Just a few personal points on my experiences with Kallmann syndrome:

One of the factors that puts Kallmann syndrome apart from a lot of other conditions is its rarity. Kallmann syndrome is not very widely known in the medical community let alone in the general population.

I have a small group of close friends; some of them know about Kallmann’s, some who do not. It is difficult for friends and families to sympathise with a person with Kallmann’s because they do not know what it is like to go without a fundamental part of growing up & developing as a person. They can empathise rather than sympathise with you.

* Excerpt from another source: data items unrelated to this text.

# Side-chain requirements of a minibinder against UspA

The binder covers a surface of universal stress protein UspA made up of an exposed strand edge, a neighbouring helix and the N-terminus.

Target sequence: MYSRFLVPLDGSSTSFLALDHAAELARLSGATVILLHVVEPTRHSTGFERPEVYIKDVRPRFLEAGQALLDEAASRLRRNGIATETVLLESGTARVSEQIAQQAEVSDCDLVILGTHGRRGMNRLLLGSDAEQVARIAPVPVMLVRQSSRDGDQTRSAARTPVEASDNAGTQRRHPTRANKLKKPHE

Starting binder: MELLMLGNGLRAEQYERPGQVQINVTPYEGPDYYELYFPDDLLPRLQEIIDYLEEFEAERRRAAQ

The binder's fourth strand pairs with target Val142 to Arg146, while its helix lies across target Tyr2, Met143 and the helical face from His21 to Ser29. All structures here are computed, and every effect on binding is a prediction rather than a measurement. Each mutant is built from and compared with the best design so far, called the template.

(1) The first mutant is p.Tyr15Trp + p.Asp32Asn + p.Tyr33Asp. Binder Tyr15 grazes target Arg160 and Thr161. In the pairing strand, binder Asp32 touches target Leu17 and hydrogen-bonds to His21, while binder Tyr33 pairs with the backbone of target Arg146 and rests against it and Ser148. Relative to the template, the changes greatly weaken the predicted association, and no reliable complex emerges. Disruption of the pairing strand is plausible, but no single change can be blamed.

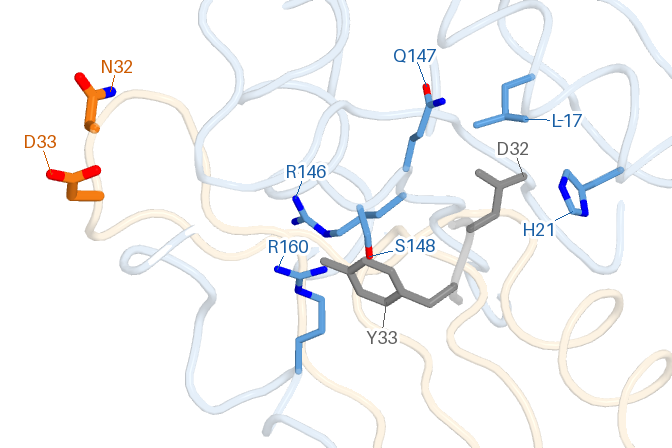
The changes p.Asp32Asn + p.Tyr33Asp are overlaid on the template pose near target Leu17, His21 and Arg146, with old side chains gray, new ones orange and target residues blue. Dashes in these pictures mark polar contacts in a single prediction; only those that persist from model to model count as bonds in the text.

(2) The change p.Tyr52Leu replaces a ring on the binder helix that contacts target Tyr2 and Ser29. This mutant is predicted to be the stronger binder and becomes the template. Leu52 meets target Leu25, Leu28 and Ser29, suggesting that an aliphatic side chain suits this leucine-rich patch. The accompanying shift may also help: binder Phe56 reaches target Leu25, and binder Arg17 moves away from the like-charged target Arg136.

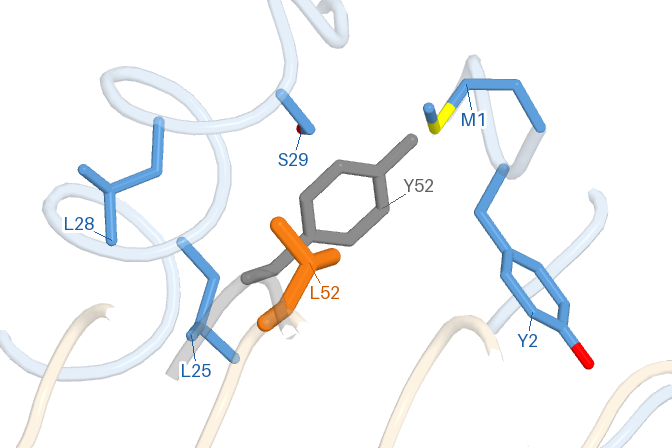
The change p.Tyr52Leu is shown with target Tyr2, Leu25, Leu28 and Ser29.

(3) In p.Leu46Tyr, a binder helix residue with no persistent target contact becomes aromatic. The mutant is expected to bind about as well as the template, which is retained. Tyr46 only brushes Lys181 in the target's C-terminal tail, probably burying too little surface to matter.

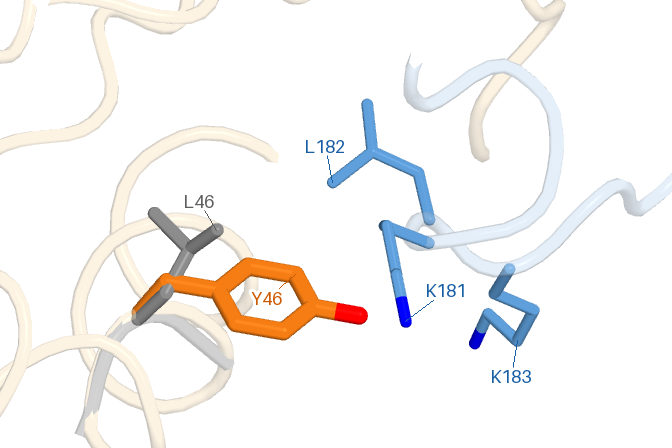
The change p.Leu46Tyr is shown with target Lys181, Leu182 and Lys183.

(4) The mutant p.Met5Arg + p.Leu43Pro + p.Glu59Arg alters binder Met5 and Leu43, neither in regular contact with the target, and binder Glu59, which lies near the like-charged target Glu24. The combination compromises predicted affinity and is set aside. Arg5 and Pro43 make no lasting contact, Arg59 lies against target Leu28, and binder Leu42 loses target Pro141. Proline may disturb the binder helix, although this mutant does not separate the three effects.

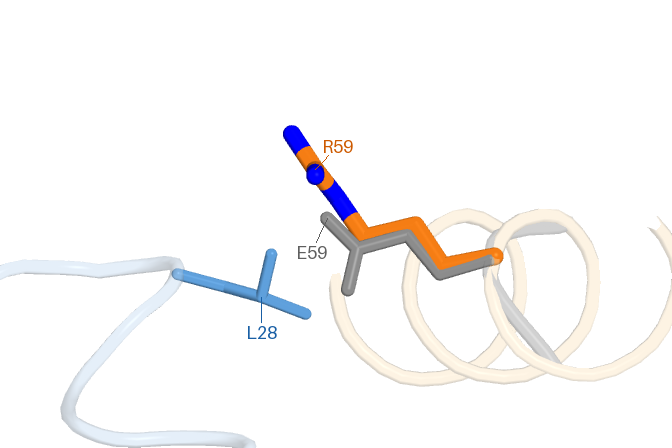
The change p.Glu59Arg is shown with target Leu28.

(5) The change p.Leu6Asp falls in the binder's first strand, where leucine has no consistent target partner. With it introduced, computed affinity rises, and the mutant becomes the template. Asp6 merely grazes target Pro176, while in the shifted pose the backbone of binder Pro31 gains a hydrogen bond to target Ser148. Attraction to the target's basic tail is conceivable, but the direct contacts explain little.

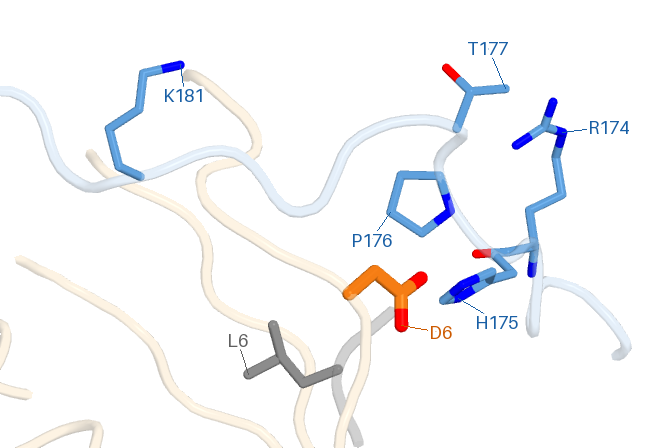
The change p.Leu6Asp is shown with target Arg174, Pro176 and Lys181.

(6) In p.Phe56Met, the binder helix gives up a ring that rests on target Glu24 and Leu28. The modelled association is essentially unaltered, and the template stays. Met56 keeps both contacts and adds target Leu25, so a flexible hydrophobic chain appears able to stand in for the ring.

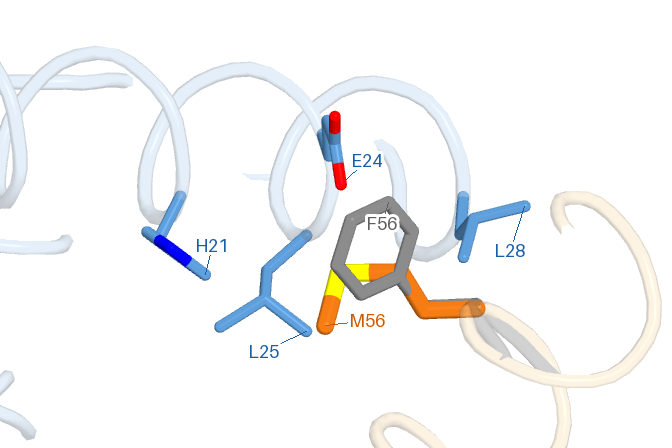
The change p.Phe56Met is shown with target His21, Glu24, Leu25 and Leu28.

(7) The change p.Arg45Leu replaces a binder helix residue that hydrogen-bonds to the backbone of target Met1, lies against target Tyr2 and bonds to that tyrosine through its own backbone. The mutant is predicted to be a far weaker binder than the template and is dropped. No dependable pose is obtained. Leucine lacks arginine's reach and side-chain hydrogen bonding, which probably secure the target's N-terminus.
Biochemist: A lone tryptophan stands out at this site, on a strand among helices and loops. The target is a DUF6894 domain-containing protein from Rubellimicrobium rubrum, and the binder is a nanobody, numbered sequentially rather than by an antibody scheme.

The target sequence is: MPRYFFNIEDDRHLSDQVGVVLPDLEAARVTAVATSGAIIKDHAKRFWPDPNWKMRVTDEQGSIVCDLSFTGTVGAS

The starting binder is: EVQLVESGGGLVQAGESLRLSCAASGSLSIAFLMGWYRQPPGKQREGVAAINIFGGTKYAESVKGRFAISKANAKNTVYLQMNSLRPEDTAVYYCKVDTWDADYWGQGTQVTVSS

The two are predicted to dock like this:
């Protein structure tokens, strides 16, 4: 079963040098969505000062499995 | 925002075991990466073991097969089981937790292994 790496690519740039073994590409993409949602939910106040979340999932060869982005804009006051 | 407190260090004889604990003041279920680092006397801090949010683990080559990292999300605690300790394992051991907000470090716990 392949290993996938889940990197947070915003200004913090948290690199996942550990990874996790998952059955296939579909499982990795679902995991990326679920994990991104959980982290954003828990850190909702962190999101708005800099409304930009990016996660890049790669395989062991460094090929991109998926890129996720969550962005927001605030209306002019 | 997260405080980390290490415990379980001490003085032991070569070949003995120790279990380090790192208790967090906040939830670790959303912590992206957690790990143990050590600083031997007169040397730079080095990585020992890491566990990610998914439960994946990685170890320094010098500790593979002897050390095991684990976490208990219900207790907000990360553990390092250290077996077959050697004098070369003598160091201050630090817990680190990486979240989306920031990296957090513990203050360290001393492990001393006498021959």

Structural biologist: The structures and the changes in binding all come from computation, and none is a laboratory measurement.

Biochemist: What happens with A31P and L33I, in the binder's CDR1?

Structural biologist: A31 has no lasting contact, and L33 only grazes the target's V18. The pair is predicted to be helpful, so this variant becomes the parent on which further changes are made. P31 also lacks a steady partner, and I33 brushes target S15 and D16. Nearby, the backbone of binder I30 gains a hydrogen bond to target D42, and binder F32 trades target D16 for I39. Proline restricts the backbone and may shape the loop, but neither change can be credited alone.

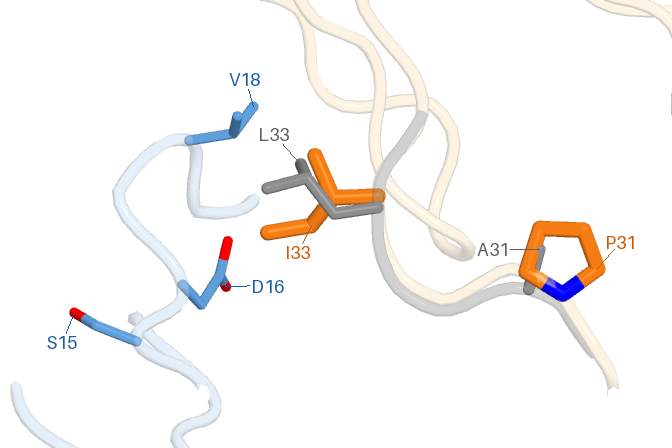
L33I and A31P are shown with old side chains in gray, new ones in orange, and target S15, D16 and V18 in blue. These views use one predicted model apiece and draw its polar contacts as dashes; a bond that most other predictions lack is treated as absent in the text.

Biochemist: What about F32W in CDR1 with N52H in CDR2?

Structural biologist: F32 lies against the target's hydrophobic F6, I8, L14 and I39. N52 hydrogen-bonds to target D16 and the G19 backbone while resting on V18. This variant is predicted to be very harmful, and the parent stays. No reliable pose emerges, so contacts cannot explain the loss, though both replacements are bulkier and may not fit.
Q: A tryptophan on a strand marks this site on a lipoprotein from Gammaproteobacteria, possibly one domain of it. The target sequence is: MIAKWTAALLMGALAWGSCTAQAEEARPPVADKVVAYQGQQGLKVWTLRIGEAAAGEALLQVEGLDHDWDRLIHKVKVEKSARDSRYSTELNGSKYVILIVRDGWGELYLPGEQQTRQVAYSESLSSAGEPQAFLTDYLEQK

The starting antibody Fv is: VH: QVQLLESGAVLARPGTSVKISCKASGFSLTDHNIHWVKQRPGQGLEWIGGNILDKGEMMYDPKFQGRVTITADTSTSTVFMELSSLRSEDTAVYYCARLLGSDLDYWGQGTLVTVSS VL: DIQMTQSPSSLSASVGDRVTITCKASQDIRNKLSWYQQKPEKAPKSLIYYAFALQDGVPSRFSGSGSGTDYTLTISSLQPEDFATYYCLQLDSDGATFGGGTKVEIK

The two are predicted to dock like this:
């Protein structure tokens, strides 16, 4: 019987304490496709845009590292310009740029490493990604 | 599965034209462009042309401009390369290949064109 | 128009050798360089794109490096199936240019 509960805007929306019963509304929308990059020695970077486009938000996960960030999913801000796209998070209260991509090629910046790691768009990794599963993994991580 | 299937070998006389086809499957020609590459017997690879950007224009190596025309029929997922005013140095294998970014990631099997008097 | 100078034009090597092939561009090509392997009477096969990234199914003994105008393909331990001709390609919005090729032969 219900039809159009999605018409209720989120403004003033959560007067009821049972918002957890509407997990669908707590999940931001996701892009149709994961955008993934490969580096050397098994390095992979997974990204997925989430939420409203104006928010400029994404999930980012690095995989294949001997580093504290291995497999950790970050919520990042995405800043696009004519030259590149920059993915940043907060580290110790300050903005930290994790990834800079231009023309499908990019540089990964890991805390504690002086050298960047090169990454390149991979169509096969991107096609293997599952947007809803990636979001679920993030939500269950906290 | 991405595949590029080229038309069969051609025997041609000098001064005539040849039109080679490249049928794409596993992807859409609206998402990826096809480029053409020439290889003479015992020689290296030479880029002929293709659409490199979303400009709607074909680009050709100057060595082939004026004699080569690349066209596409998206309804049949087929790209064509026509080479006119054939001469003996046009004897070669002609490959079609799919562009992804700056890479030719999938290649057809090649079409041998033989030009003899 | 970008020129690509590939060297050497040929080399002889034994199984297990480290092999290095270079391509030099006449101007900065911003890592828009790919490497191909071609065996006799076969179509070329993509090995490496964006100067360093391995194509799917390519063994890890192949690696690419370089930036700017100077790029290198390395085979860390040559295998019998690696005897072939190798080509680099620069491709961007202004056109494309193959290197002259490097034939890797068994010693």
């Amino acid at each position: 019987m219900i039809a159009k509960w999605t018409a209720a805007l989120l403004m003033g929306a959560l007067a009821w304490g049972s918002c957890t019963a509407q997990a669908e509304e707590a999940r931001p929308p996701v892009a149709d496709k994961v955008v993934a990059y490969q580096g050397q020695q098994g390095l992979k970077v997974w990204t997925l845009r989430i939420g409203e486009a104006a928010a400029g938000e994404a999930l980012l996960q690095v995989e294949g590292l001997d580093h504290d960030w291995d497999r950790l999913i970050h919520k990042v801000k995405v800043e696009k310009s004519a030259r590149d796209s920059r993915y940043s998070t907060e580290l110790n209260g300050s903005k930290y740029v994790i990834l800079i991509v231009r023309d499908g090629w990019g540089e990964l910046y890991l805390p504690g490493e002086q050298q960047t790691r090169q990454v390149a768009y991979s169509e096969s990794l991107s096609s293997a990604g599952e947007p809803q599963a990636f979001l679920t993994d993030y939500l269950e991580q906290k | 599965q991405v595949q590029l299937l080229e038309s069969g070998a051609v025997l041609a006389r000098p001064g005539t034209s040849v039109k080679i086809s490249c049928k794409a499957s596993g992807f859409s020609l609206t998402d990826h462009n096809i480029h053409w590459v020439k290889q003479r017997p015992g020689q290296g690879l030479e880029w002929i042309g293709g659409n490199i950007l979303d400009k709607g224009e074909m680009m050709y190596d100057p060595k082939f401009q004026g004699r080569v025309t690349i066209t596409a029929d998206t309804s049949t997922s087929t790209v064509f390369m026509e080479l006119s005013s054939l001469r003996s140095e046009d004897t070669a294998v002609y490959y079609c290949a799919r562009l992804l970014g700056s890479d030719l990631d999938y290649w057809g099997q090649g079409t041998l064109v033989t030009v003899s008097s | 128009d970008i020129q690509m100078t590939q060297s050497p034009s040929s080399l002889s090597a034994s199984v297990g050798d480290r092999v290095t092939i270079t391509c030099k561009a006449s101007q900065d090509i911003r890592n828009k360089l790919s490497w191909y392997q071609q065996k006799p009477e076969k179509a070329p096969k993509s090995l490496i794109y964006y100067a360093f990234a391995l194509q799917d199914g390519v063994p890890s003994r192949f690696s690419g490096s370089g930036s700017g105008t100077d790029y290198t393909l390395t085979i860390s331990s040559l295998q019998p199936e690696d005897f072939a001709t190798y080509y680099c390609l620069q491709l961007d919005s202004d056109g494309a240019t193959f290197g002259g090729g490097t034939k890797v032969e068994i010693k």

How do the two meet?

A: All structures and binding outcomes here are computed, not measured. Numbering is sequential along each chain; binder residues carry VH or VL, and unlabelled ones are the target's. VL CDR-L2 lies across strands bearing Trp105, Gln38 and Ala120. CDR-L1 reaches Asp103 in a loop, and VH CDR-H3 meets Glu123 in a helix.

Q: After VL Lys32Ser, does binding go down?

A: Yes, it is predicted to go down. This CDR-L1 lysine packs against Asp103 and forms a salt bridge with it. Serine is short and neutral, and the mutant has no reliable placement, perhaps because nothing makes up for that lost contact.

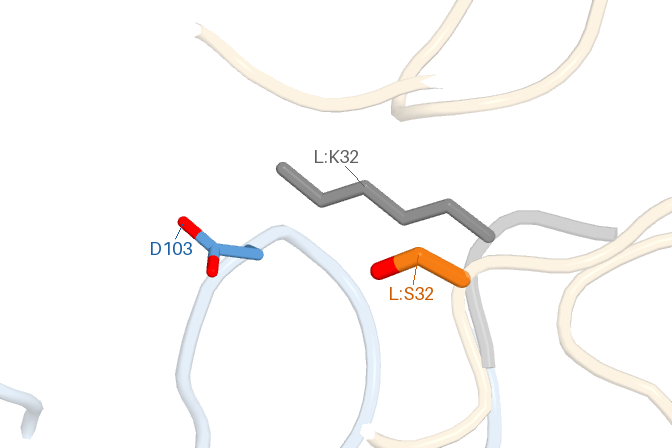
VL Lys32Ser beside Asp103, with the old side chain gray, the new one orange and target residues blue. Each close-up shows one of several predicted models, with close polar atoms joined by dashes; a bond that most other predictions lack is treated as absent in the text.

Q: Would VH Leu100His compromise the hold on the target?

By the age of 13 – 14 I thought I was just a late developer, like a couple of other friends in my peer group. By 15 – 16 it was clear something might be wrong but it was difficult to get anybody to listen. The GP didn’t want to know at first. Eventually I got referred to an urologist and a general medicine consultant. All they said was ‘wait and see’. Nobody thought about an endocrinologist at the time. By 16 –17 I was still being referred to as ‘delayed’. By the time I was 20 the term ‘delayed’ was still being used, but nobody in the medical field seemed to have an answer.

It was not until I went to University where I studied biomedical sciences that I began to do a bit of research myself into endocrinology. My first real job after leaving University was at the Royal Free Hospital in London. I work in the haematology / blood transfusion departments. At that time it just so happened that at the Royal Free were two endocrinologists (Prof. Pierre Bouloux and Dr Richard Quinton) who specialised in Kallmann’s. I arranged to see Dr Quinton one day after meeting him by chance at work one day and explained my story. One of his first questions was “can you smell?”

This then led on to a definite diagnosis of Kallmann’s by the age of 22. It was actually such a relief to be able to put a name to the condition. Dr Quinton then introduced me to another patient of his from London who was the first person I had met with Kallmann’s. It was surprising to see how our stories were the same in some ways.

I was then put on a more appropriate form of treatment. Since I was at the Royal Free I was in the ideal position to be part of clinical trials for new treatments. Since my diagnosis I had had testosterone therapy in 4 different forms and a trial of recombinant pituitary hormones (LH / FSH) rather than the human derived product that was the usual form at the time.

Since then I have met a number of people with Kallmann’s and read a lot of stories on the Yahoo support site. Everybody has their own way of dealing with Kallmann’s, for some people it is not an issue, for others it dominates their lives.

I think I am in the middle of these two. I am still very shy in social groups and not very good at relationships. I do have mood swings but they do not last very long and on the whole I am quite positive about life, just a little shy and quiet.